__WORK TO BE COMPLETED__
Look through the data below and extract, unchanged, the lines from the one that contains "Nanobody substitutions against" to the one that contains "The predicted pose", both included.

○ ○ ○ ○ ○ ○ ○

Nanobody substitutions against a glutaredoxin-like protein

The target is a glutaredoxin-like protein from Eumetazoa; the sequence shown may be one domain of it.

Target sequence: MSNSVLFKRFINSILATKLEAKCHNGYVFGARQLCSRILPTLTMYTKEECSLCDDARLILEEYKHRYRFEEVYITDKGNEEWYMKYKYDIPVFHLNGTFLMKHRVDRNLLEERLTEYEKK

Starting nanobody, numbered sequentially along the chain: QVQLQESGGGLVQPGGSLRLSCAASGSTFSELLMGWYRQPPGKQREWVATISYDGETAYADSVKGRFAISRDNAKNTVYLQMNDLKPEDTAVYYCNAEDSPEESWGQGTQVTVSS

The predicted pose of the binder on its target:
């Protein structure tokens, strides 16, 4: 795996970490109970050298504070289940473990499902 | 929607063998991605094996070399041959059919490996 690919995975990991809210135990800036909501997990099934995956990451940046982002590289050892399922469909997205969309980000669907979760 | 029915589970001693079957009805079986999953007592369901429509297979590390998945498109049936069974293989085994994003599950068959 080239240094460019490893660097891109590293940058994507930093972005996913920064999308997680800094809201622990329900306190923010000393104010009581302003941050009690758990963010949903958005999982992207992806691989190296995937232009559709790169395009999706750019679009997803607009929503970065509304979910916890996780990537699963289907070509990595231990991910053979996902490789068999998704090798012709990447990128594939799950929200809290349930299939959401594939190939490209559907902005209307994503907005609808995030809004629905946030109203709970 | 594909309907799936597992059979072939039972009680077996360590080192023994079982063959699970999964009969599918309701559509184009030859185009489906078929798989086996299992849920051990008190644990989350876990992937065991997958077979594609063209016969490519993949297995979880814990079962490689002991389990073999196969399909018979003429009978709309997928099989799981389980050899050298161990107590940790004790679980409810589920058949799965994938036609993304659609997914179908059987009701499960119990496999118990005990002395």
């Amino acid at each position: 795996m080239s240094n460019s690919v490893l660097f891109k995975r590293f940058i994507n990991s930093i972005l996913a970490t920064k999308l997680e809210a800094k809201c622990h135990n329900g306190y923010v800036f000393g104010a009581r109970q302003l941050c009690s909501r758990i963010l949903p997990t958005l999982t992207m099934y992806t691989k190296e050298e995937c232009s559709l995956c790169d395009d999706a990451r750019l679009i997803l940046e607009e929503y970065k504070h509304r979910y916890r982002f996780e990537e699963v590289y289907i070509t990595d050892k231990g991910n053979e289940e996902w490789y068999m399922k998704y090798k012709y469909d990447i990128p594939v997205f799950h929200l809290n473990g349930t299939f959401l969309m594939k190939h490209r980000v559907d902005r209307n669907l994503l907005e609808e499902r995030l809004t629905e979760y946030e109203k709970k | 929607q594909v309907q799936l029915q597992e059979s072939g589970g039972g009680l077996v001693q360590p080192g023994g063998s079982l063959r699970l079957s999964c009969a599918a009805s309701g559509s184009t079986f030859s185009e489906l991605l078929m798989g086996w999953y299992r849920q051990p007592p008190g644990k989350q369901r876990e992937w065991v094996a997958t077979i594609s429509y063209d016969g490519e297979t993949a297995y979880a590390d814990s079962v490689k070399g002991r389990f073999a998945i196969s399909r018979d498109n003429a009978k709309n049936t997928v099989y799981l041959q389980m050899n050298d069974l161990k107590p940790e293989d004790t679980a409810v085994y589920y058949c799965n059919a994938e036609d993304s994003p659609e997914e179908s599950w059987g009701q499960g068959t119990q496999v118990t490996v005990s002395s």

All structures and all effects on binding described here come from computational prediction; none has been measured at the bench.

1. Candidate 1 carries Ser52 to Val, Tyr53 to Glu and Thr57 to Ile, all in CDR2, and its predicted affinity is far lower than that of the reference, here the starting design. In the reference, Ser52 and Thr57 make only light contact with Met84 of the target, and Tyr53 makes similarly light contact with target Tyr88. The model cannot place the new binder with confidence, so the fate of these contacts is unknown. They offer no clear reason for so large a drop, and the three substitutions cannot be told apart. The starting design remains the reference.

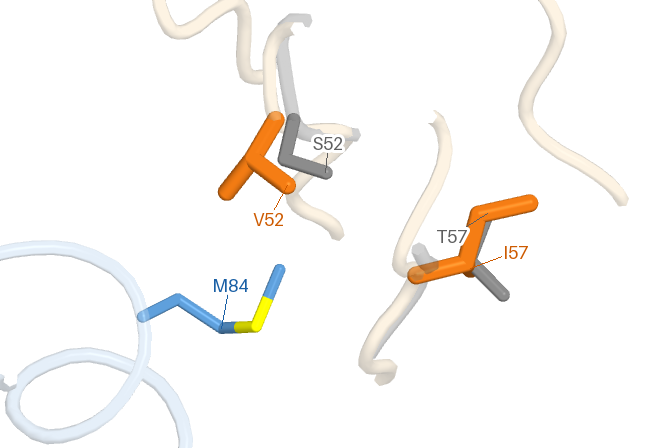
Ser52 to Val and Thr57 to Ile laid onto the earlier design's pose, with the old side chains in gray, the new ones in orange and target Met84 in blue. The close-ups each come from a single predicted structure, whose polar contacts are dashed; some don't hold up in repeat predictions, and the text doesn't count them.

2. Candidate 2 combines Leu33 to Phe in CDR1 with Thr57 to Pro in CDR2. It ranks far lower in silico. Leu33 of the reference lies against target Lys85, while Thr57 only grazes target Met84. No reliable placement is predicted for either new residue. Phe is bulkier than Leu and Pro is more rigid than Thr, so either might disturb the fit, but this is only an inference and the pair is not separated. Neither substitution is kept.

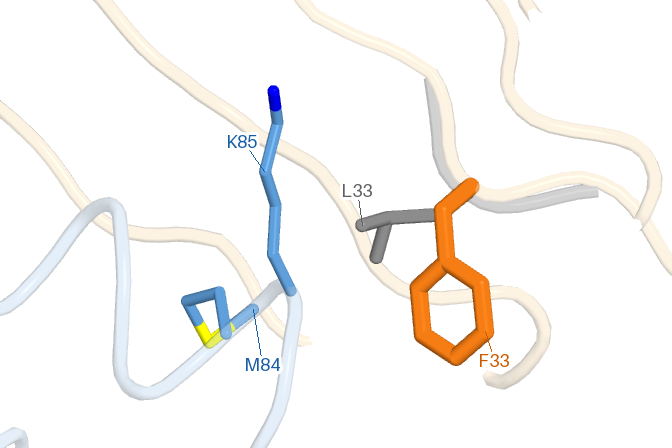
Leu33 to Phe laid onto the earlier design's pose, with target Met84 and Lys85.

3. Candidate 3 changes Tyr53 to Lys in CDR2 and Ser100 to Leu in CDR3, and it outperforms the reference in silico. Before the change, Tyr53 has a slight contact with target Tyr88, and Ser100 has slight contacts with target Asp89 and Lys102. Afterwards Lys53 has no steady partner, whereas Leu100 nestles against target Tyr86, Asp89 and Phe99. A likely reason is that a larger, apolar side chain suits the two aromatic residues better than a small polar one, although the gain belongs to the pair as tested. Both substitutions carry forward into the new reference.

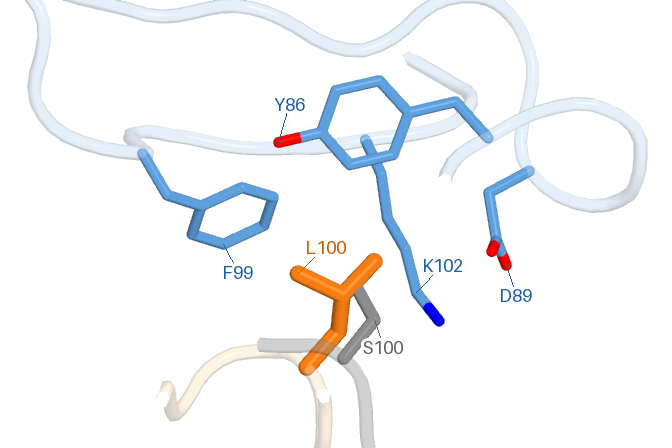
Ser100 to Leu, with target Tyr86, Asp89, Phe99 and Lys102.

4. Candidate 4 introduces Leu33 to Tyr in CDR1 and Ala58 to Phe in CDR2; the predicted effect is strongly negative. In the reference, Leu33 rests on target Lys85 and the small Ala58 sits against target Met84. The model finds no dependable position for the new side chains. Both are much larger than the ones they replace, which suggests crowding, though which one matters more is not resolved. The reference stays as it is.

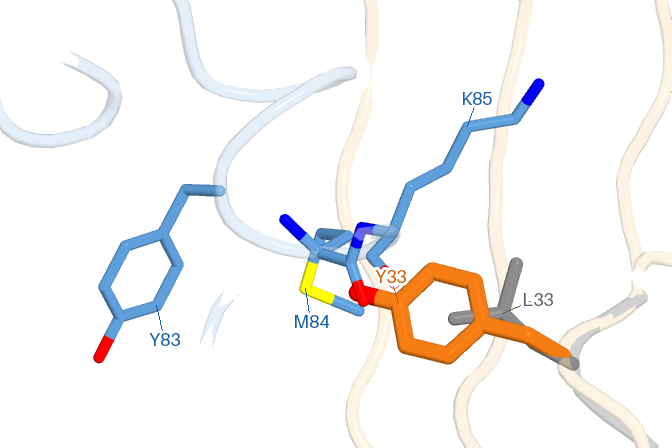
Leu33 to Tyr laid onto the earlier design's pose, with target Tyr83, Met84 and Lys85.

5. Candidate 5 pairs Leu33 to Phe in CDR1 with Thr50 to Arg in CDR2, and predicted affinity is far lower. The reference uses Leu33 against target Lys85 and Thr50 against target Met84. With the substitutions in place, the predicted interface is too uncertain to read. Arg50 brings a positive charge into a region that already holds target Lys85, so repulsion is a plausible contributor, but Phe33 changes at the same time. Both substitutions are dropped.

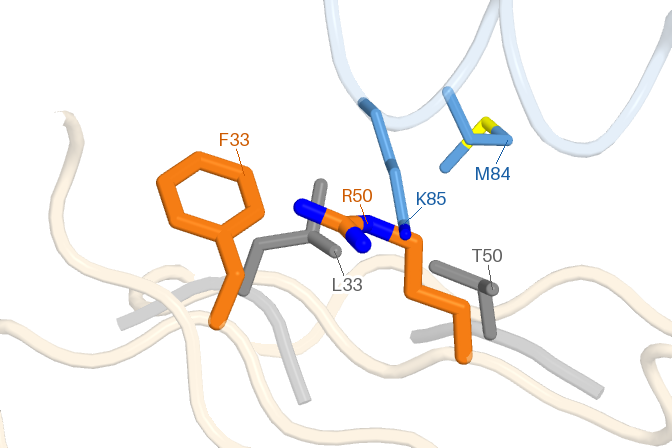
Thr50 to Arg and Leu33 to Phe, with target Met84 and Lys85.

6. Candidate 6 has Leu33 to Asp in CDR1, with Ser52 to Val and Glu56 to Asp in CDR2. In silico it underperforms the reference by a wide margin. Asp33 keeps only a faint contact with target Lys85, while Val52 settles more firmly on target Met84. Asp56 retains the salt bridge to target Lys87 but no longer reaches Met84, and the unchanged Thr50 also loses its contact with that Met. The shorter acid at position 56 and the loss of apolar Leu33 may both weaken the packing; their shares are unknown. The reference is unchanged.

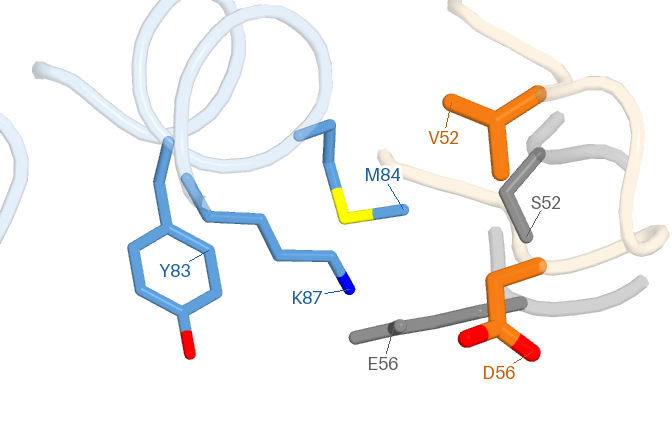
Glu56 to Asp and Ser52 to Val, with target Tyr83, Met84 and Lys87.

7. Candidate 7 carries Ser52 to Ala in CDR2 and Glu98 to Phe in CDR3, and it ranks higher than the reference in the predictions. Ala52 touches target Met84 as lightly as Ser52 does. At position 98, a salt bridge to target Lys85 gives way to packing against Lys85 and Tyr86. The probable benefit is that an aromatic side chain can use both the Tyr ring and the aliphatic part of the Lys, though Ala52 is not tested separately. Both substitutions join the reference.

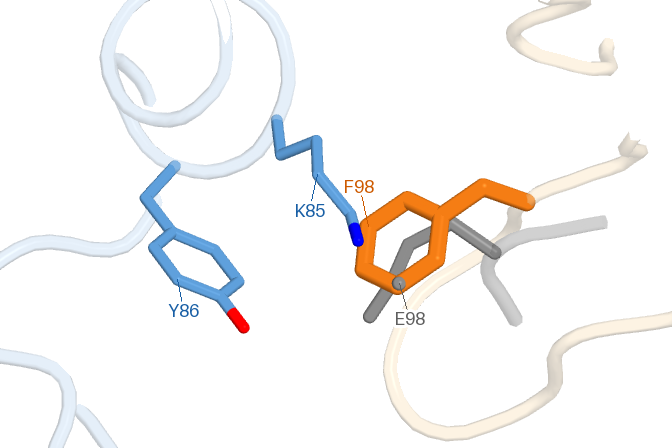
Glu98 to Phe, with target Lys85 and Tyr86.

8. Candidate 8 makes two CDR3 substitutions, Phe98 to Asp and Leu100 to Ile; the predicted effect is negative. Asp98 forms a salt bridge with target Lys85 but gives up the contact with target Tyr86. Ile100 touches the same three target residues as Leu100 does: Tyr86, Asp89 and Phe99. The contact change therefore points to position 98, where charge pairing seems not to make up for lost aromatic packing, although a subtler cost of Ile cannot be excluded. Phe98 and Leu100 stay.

○ ○ ○ ○ ○ ○ ○

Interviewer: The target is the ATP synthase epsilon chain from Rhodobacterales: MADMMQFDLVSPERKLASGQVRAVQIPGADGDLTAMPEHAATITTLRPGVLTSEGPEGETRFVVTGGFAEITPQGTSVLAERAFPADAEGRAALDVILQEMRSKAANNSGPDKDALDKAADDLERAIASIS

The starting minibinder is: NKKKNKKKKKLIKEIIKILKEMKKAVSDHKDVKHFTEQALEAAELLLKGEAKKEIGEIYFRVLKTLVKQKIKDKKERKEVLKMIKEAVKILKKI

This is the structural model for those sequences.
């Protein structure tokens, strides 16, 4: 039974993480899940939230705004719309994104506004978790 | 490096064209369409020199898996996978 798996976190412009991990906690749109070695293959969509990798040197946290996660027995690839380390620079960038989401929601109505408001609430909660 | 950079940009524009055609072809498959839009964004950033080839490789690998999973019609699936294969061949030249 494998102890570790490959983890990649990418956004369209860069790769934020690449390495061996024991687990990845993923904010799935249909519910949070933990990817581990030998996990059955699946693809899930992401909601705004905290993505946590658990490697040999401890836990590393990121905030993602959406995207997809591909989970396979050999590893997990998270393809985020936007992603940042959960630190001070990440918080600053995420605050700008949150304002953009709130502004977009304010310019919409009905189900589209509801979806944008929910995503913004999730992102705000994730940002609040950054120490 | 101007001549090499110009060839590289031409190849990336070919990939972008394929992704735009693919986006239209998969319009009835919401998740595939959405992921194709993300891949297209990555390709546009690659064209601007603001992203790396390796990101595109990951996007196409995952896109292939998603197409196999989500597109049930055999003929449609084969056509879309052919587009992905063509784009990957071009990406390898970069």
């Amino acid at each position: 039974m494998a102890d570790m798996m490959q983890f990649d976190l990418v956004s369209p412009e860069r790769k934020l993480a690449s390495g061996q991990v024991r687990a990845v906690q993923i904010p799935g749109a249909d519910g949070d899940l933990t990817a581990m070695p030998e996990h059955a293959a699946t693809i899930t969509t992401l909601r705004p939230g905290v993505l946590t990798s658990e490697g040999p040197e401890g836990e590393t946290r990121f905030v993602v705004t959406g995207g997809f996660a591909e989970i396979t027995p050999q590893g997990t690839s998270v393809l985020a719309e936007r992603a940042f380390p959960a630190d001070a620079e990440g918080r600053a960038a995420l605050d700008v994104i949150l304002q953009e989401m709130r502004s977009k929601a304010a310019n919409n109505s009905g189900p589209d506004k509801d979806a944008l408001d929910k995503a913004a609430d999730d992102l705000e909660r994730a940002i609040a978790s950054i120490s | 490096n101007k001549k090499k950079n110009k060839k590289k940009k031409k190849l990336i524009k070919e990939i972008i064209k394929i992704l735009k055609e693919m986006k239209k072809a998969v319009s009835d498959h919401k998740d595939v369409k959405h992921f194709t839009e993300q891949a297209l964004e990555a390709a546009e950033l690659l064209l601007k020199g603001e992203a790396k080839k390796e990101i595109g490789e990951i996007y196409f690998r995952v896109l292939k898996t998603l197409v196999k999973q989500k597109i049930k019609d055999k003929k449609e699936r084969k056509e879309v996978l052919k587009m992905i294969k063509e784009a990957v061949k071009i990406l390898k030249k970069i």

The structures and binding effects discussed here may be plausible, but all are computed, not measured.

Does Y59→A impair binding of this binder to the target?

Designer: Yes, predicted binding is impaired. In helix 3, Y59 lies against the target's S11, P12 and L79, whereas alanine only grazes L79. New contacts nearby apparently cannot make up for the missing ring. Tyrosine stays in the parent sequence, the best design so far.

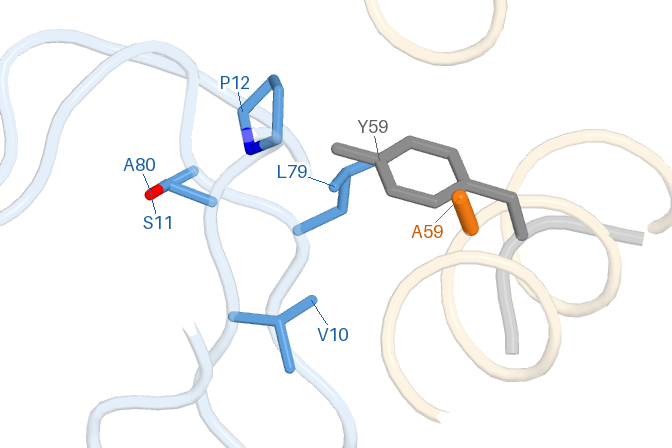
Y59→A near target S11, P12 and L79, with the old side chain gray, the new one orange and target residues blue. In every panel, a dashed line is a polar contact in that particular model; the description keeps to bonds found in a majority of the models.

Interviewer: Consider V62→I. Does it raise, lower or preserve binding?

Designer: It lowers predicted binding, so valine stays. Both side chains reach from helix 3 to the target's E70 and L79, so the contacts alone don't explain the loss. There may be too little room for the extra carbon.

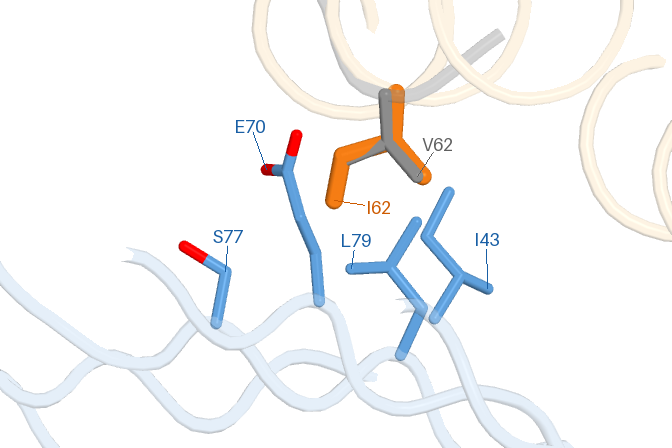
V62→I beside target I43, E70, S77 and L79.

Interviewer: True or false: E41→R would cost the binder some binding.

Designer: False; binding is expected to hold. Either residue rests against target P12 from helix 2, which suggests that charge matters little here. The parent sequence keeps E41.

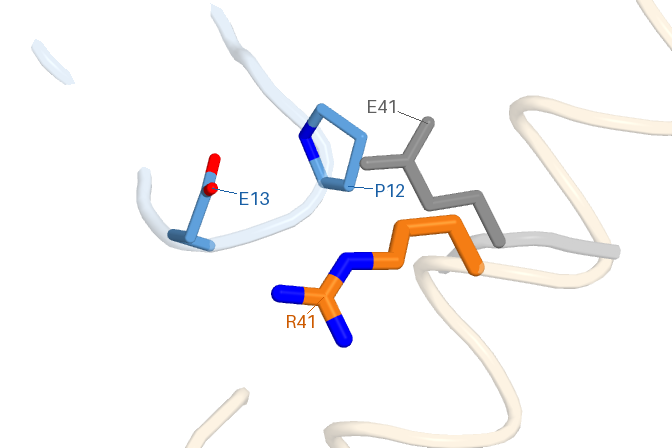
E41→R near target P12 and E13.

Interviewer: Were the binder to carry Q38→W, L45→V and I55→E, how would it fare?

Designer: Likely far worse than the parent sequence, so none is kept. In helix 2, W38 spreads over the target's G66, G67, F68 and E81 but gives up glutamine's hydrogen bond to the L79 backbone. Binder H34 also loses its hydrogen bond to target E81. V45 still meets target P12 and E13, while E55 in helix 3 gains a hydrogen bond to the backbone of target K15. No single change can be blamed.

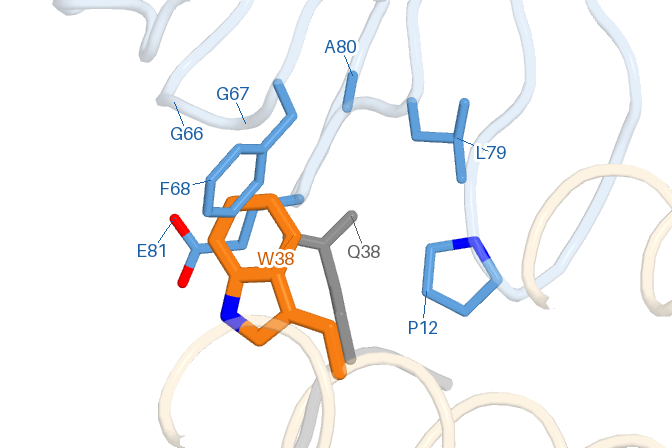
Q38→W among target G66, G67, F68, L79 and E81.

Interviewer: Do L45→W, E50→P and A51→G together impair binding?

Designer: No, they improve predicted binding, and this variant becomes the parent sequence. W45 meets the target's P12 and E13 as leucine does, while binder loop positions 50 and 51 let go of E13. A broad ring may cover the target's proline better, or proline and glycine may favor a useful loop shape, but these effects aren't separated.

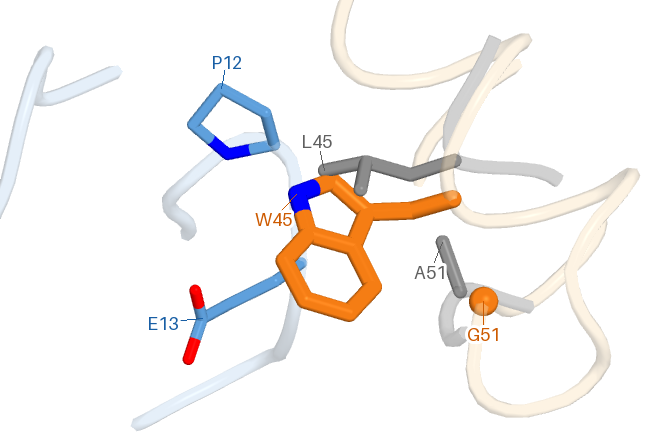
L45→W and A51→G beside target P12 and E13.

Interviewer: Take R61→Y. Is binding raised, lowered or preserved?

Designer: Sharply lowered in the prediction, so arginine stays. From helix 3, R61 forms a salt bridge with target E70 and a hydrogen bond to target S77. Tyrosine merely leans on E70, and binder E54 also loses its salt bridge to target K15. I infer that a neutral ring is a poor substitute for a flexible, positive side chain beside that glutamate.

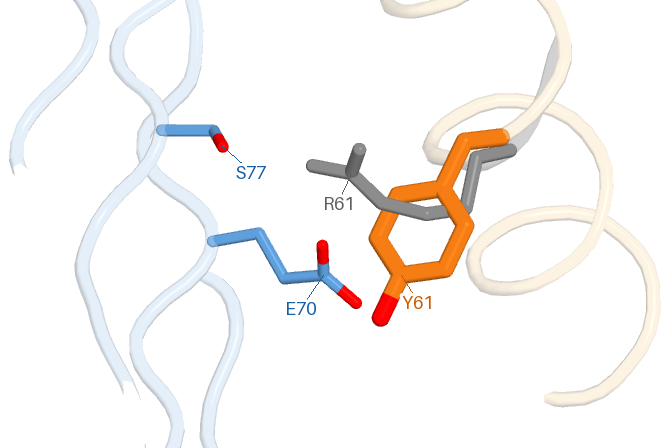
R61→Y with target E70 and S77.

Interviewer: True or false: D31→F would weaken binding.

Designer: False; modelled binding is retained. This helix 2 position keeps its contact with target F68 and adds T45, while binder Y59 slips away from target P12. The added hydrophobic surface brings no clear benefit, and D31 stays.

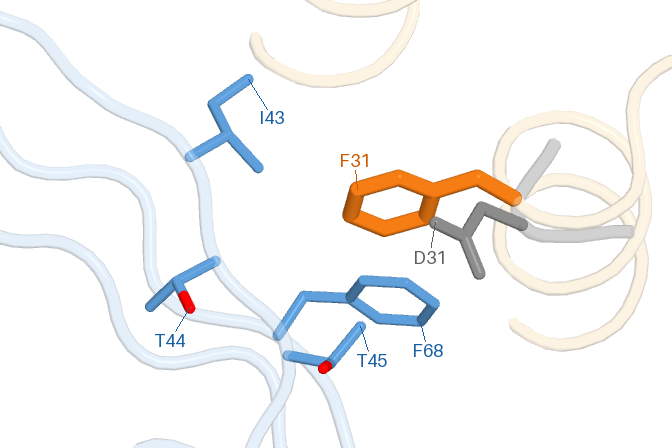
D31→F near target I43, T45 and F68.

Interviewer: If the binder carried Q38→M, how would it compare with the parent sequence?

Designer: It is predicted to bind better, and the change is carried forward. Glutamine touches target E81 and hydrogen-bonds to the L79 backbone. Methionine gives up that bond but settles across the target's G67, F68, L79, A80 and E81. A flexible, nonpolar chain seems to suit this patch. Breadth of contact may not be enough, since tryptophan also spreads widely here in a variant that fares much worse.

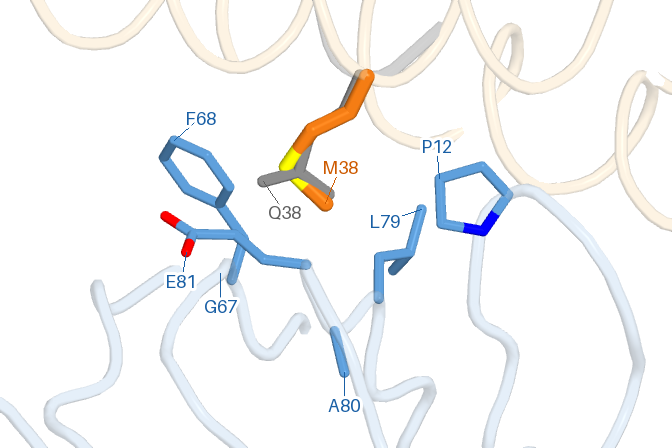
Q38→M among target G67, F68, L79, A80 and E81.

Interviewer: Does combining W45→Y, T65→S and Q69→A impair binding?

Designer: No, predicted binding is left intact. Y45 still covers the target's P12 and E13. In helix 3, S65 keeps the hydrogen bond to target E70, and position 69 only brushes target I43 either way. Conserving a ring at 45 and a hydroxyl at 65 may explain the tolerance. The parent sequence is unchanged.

○ ○ ○ ○ ○ ○ ○

__ANSWER SPACE__
Nanobody substitutions against a glutaredoxin-like protein

The target is a glutaredoxin-like protein from Eumetazoa; the sequence shown may be one domain of it.

Target sequence: MSNSVLFKRFINSILATKLEAKCHNGYVFGARQLCSRILPTLTMYTKEECSLCDDARLILEEYKHRYRFEEVYITDKGNEEWYMKYKYDIPVFHLNGTFLMKHRVDRNLLEERLTEYEKK

Starting nanobody, numbered sequentially along the chain: QVQLQESGGGLVQPGGSLRLSCAASGSTFSELLMGWYRQPPGKQREWVATISYDGETAYADSVKGRFAISRDNAKNTVYLQMNDLKPEDTAVYYCNAEDSPEESWGQGTQVTVSS

The predicted pose of the binder on its target:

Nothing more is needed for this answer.